◆ WHAT IS NEEDED
Reply only with how many lines below contain "replacement".

◆ RECORDED INFORMATION
Segment Open
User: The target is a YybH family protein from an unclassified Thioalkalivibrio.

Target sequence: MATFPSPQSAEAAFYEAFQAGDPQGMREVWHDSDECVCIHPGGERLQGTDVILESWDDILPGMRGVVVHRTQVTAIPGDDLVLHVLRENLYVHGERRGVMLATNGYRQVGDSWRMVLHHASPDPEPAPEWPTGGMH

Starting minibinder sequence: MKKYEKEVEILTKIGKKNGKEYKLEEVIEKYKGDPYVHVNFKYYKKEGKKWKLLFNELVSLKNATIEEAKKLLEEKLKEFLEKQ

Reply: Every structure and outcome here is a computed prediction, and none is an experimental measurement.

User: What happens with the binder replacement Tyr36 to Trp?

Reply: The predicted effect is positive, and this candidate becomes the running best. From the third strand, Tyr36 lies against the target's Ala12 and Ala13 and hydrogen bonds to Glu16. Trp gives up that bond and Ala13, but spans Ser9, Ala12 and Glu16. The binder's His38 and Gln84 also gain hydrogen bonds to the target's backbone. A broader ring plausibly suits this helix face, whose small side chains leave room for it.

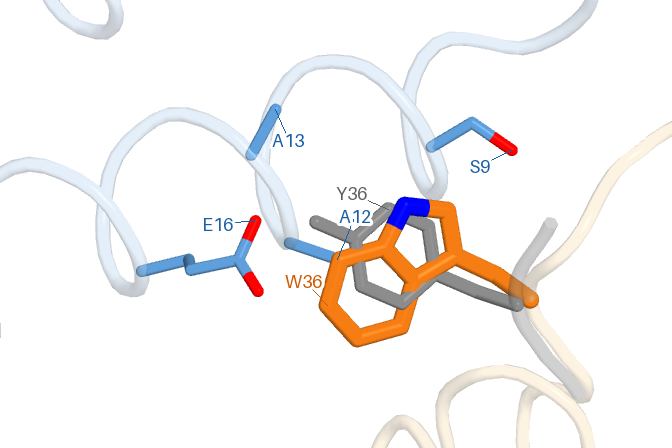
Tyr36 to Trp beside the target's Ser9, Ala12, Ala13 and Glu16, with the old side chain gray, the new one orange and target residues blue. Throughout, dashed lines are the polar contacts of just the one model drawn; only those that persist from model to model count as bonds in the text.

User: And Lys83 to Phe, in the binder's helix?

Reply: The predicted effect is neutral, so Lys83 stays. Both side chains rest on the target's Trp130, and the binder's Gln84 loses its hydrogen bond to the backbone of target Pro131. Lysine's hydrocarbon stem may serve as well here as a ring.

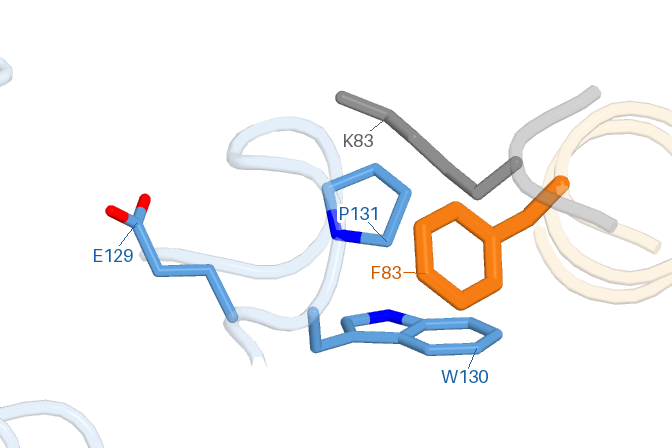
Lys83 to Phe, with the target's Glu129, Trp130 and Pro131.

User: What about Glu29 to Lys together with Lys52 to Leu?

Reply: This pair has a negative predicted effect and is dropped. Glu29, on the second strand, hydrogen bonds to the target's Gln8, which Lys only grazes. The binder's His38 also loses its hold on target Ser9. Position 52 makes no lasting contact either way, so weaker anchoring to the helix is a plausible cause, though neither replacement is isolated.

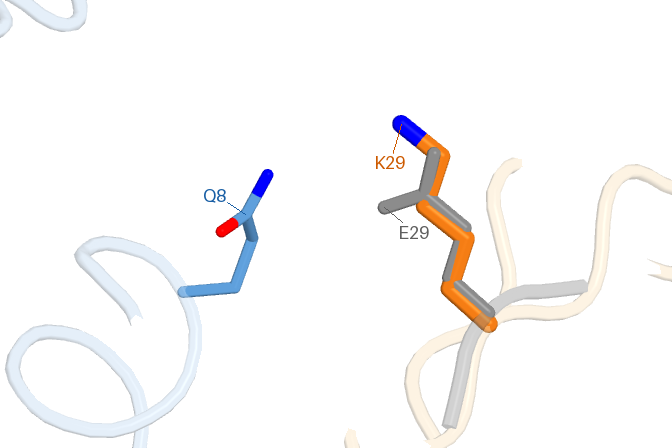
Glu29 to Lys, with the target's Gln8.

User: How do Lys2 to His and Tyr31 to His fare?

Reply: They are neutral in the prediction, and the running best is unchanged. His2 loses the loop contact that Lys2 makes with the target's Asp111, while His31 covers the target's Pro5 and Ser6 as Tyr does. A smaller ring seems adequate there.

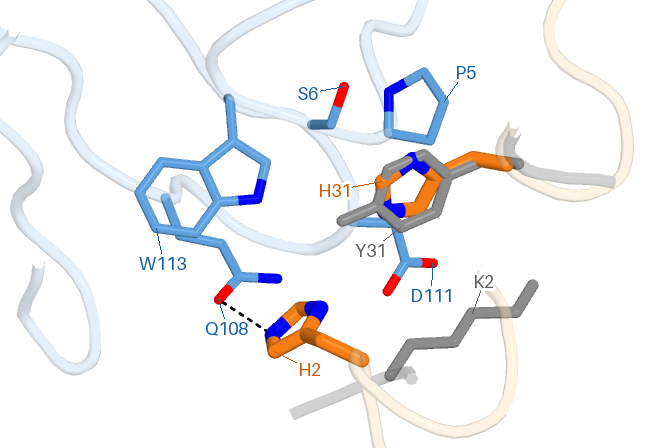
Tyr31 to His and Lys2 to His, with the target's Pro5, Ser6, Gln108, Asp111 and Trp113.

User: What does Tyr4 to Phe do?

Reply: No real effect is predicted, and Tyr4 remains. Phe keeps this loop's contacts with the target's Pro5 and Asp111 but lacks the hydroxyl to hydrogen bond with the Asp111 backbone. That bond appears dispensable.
Segment Closed
◆ EXPECTED ANSWER
2